Law Enforcement
By: Amanda Ruth Vetterlein

Summary

The theme of racial inequality is portrayed in the beginning of the novel and continues until the concluding chapters. Just as Invisible Man must learn to comply with the Jim Crow laws when he lives in the South, he finds that his journey north to Harlem brings him even more experiences of injustice. The theme of unfair treatment by police officers towards people of the black race is one that appears regularly.

Examples and quotations from the book

The Black Fight for Justice in the 1930s

The mistreatment of blacks in Invisible Man can be seen as a mirror of the unequal system of justice that blacks were forced to endure in the 1930s. Here are a few famous examples of blacks' fighting for a more equal society during that time.

  • The Scottsboro Case: In 1931 two white girls accused nine black boys from Scottsboro of rape. Although the evidence was doubtful, the boys were convicted by an all-white jury. The NAACP (National Association for the Advancement of Colored People) decided to defend the case. Although each boy was sentenced to 99 years in prison, by 1950 the NAACP had managed to have them all released.

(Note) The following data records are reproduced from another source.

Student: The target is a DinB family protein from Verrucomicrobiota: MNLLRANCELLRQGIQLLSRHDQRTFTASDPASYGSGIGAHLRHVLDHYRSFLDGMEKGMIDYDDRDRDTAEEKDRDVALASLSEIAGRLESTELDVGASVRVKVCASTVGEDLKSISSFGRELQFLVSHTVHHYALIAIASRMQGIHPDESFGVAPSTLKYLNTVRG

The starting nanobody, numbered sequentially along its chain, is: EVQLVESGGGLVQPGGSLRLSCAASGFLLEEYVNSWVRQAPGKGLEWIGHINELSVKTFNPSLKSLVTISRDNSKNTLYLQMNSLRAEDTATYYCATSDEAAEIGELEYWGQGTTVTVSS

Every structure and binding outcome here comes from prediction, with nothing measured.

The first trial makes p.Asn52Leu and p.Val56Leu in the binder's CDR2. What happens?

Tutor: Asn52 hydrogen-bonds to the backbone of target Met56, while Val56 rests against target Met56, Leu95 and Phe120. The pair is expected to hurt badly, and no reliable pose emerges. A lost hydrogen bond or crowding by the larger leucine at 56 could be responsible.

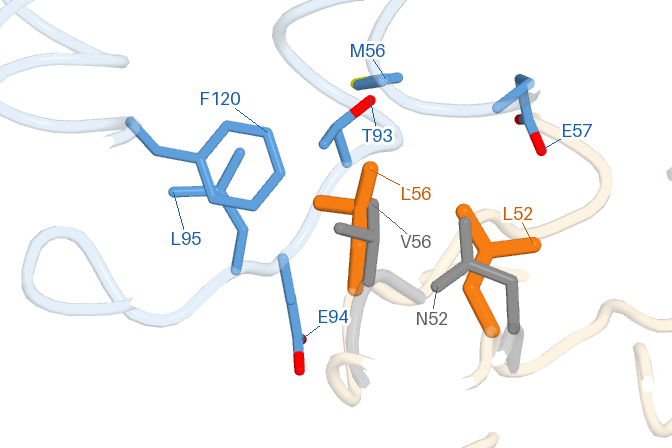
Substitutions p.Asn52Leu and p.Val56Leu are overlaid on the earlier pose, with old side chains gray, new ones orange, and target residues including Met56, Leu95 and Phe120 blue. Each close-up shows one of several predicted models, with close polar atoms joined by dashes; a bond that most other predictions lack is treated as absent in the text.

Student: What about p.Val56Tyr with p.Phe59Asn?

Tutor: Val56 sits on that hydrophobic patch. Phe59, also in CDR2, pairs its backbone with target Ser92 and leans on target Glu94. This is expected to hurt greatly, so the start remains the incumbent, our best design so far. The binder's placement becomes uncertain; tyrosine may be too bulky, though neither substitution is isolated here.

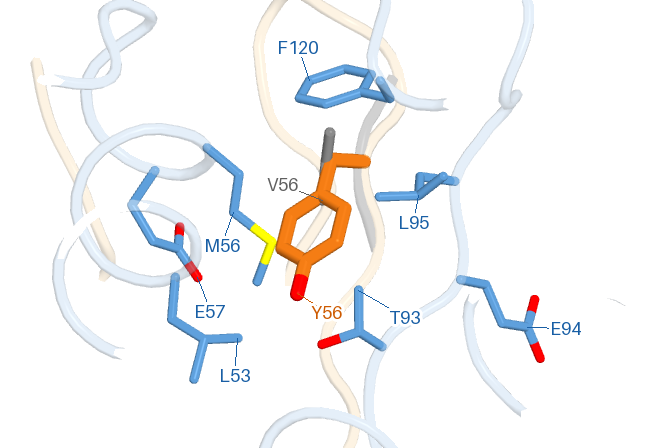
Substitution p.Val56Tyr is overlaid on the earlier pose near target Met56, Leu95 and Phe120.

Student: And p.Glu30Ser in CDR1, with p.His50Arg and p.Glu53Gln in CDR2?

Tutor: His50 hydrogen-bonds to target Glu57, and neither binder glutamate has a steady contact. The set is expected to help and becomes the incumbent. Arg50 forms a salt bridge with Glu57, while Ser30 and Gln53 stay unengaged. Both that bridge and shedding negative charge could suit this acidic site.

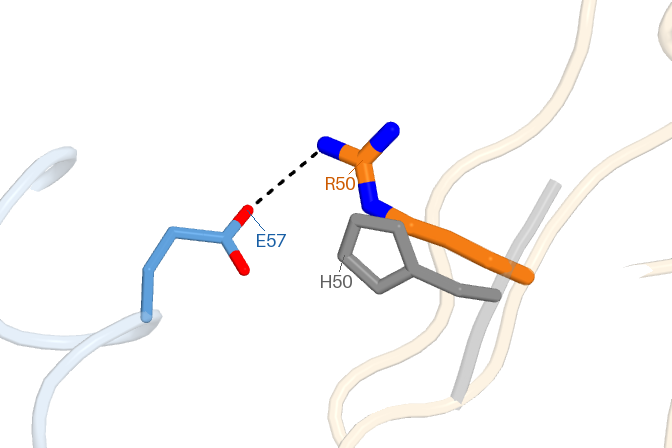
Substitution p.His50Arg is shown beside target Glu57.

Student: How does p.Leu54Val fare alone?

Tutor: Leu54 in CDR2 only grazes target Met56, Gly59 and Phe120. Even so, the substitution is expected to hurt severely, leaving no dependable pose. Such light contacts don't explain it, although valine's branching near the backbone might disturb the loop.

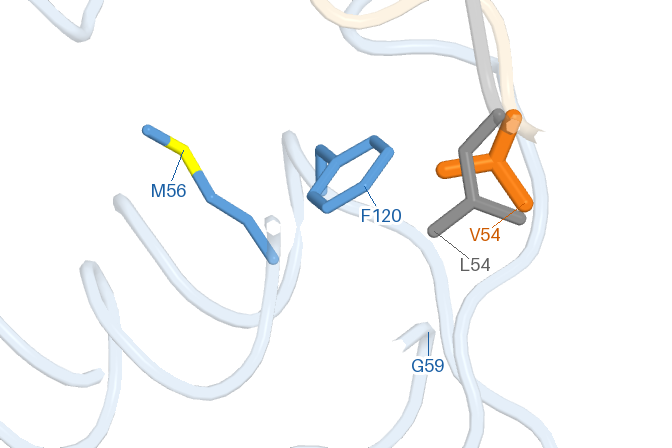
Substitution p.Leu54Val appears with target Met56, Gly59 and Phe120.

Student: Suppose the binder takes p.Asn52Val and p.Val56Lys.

  • Protesting the Lynching Law: In 1934 a main goal of the NAACP was protesting for a federal antilynching law. A large group of demonstrators gathered along the Mall in Washington D.C. and protested by lining up and wearing nooses around their necks. The demonstrators succeeded, and the passage of the anti-lynching law was a large step in the advancement of the rights of colored people.

  • Fight for Fair Working Conditions: In 1933 the NAACP discovered that blacks had been hired to build flood control levees along the Mississippi River. These workers were being forced to work twelve hours a day, every day with no holidays or overtime pay. The NAACP went to Congress and succeeded in improving the conditions of flood-control workers everywhere.